Applied to the COVID crisis, the precautionary principle says that when you have scientific uncertainty, it may make sense to assume the worst-case about the biological or physical phenomenon you want to prevent. This is what the early economic analyses of lockdowns did by taking at face value the early estimates produced by epidemiological models (such as the Imperial College Model) of alarming COVID deaths in the absence of lockdowns.
The idea was that since we do not know with certainty, for instance, about the infection fatality rate, immunity after infection, and the correlates of disease severity, it is prudent to assume the worst. Therefore, we must act as if two or three out of a hundred infected people will die; there is no immunity after infection; and everyone, no matter what age, is equally at risk of hospitalization and death after infection.
Every one of these extreme suppositions turned out wrong, but of course, we could not have known that with certainty at the time, although there was already some evidence to the contrary. Scientific uncertainties are notoriously hard to resolve in advance of the time-consuming scientific work to resolve them, so maybe it was prudent to assume the worst. Unfortunately, fixating on the worst-case scenario then spurred long-lasting unfounded fears among the public and economists.
This all sounds very reasonable, but there was a curious asymmetry in the application of the precautionary principle in these analyses. With the benefit of hindsight, it should be clear that this application of the precautionary principle to the uncertainties of March 2020 was shockingly incomplete.
In particular, it was not reasonable to assume the best case about the harms from the interventions you want to impose while at the same time accepting the worst case about the disease.

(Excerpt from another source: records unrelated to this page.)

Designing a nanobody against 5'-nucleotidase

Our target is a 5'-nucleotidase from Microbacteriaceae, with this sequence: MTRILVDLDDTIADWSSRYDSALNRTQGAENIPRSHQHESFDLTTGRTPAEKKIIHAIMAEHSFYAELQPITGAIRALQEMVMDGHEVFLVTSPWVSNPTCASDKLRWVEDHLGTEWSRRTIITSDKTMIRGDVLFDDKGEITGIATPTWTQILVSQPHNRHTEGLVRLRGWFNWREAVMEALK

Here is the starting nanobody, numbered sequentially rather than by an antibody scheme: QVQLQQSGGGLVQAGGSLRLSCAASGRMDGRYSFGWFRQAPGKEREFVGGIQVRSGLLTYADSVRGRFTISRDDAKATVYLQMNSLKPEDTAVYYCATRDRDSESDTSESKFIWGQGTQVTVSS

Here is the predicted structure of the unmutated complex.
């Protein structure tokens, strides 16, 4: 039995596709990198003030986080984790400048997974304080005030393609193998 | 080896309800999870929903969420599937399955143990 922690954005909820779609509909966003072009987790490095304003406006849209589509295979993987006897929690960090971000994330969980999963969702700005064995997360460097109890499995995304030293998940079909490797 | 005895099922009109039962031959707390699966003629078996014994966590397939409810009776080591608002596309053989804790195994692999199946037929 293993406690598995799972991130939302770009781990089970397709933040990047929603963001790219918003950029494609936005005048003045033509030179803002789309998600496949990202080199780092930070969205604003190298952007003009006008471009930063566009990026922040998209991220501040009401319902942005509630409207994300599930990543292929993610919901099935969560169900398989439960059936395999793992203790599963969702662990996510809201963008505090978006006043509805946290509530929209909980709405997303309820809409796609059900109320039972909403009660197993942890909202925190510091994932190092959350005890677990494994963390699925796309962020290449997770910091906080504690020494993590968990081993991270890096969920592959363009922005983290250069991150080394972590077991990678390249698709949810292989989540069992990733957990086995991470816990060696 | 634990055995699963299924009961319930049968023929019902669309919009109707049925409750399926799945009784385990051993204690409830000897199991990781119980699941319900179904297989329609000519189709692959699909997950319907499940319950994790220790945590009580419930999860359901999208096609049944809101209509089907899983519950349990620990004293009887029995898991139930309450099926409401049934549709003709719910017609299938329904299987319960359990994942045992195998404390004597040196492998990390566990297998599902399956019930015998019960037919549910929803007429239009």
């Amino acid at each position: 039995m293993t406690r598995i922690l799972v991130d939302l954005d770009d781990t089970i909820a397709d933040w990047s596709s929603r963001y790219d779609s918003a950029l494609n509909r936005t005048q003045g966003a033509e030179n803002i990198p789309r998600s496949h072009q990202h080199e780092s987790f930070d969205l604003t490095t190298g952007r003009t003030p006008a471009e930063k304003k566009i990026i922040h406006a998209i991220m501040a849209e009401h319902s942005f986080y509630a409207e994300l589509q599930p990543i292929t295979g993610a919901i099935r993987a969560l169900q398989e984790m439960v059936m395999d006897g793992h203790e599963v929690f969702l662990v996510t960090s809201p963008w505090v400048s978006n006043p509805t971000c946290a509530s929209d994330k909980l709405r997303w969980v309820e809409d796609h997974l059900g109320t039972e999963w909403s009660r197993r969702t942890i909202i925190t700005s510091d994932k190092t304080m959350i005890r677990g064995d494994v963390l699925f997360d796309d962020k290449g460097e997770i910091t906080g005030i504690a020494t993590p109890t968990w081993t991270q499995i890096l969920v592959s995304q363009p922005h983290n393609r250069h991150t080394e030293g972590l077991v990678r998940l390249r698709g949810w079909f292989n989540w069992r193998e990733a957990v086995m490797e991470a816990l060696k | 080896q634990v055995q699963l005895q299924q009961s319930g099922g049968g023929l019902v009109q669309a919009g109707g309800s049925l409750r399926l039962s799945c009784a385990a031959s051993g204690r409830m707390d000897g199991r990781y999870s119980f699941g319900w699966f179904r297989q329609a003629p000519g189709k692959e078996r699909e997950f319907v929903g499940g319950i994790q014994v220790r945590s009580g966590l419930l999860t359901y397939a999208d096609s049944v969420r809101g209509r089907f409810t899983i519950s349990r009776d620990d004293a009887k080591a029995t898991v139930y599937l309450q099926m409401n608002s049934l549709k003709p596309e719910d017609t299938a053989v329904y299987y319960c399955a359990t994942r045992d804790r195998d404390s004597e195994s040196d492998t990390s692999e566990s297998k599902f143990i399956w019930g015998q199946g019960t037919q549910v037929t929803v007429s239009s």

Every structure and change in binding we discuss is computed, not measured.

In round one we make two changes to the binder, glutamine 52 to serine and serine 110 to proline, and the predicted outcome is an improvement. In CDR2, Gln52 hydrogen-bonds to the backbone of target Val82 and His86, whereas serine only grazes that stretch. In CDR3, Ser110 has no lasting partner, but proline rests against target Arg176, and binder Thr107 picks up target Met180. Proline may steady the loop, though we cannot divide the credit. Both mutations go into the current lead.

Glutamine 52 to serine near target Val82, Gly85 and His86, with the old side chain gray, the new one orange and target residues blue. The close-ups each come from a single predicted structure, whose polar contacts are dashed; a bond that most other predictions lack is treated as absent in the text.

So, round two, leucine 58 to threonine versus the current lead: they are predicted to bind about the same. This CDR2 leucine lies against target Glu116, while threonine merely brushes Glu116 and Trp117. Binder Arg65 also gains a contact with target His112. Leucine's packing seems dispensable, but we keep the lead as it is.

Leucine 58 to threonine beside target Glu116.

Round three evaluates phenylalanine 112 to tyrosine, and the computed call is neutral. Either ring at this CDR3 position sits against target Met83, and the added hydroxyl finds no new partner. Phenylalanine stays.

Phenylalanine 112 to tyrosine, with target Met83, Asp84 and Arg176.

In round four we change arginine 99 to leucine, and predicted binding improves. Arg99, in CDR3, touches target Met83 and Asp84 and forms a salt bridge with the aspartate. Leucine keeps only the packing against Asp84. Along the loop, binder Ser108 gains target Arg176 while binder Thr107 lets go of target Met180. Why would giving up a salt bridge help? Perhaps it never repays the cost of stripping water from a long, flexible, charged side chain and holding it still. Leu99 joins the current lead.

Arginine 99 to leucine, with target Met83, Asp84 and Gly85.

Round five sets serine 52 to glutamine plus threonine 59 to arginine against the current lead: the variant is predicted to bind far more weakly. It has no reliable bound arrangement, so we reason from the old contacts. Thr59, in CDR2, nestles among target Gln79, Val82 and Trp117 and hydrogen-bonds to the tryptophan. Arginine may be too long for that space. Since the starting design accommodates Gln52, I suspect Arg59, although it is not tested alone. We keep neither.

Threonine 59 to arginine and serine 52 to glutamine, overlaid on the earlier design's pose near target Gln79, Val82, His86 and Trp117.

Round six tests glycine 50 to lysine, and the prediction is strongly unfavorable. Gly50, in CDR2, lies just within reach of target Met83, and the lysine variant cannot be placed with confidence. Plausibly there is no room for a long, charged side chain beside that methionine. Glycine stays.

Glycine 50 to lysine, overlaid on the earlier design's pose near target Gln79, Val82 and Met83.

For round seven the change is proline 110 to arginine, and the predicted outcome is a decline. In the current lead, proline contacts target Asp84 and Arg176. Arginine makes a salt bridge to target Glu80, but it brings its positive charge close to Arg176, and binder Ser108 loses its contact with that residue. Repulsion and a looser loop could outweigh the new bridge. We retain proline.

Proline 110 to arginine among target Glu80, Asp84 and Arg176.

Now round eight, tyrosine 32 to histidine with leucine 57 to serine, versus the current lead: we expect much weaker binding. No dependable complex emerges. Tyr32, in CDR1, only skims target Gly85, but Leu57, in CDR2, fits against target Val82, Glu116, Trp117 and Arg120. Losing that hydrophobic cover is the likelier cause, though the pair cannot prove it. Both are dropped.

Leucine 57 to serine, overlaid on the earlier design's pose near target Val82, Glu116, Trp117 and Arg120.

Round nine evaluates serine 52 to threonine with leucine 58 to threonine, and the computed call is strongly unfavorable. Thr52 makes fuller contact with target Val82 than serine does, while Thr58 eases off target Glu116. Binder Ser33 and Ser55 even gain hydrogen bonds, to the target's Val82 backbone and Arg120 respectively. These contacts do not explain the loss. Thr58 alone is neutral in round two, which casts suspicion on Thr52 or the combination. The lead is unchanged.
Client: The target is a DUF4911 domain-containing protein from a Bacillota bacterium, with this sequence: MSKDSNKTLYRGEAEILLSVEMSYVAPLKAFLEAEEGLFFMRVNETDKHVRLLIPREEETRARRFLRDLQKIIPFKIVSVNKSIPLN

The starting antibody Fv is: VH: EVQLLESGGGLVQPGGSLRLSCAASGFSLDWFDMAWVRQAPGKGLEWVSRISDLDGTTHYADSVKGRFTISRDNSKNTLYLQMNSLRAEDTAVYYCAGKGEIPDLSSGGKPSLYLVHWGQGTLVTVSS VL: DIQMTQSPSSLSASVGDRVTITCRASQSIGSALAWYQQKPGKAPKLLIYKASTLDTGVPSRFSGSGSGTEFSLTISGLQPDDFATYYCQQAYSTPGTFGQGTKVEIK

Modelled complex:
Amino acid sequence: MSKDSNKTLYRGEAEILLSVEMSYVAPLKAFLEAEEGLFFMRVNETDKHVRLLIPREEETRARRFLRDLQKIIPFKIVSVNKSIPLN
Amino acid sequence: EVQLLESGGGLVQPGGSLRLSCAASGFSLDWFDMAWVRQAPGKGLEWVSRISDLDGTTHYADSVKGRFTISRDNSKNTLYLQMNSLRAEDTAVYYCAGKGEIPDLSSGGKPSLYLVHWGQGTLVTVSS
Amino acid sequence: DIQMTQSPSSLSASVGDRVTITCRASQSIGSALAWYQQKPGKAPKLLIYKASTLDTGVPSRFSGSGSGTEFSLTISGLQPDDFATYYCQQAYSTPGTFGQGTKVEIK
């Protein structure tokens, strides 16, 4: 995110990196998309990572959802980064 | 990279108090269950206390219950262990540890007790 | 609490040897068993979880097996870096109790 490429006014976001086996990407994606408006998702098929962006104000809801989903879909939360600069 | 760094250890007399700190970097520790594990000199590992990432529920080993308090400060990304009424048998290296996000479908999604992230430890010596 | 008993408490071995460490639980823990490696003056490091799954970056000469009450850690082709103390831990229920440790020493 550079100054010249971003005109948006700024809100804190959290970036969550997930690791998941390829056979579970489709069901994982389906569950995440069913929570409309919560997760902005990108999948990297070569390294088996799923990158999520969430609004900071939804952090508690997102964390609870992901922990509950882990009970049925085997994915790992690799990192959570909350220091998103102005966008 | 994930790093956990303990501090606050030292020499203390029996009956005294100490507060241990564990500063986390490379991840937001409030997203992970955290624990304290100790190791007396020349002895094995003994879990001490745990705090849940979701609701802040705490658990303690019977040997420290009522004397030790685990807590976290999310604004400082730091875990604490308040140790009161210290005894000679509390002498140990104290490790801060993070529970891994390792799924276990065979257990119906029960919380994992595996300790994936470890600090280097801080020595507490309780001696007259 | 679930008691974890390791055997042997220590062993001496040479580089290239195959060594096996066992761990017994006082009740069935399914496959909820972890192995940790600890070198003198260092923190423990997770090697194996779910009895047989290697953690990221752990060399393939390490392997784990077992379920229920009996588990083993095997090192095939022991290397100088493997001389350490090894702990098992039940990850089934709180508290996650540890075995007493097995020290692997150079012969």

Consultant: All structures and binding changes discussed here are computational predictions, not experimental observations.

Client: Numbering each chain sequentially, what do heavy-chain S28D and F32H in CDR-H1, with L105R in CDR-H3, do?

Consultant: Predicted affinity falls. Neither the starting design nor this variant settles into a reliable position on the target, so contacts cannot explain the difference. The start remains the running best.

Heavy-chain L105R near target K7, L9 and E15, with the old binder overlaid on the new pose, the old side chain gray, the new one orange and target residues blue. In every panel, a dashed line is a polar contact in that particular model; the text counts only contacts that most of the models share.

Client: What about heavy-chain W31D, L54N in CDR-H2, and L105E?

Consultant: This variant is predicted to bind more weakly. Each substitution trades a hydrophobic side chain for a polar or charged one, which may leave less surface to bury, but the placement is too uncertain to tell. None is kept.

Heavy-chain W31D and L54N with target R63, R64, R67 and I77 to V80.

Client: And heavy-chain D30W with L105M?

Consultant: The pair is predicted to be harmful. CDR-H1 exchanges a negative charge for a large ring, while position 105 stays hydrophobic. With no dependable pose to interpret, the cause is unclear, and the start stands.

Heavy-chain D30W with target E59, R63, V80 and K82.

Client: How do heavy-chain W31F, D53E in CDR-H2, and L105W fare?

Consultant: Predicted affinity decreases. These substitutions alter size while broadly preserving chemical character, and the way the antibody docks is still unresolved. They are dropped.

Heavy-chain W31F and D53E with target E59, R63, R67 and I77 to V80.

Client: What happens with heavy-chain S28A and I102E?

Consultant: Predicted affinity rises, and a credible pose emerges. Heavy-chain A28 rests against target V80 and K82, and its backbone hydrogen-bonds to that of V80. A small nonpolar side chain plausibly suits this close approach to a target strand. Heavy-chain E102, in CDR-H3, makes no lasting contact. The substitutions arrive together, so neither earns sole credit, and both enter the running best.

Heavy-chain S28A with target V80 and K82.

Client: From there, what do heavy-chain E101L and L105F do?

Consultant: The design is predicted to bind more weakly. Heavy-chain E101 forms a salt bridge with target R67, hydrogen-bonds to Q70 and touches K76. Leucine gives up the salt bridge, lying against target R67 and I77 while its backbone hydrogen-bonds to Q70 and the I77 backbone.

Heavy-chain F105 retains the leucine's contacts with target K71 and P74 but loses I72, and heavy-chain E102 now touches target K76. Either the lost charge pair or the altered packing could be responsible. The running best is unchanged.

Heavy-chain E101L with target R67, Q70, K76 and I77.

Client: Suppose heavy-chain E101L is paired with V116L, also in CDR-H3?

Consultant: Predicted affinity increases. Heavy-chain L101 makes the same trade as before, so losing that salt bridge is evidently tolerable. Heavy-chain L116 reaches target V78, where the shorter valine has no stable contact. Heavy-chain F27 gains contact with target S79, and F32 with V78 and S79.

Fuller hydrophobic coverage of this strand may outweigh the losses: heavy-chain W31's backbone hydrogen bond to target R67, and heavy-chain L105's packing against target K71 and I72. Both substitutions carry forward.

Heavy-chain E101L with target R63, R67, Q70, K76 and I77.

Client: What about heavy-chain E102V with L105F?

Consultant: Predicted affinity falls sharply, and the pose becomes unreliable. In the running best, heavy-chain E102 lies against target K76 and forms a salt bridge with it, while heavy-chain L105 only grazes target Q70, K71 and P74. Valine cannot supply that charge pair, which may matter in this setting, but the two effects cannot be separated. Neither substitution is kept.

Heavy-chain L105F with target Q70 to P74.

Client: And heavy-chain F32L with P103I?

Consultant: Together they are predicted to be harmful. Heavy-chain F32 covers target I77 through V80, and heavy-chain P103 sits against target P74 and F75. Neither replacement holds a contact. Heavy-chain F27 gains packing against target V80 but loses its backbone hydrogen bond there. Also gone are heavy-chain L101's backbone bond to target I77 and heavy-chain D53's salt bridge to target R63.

There are harms from the lockdown policies that any responsible economist should have considered before deciding that lockdowns were a good idea even then. A consistent application of the precautionary principle would have considered the possibility of such collateral lockdown harms, assuming the worst as the principle dictates.
In the panic of March 2020, economists assumed the best about these collateral harms. They adopted the implicit position that the lockdowns would be costless and that there was no other choice but to enforce lockdowns, at first for two weeks and then for as long as it might take to eliminate community disease spread.
Under these assumptions motivated perhaps by a curiously asymmetric application of the precautionary principle, economists stayed silent while governments adopted lockdown policies wholesale.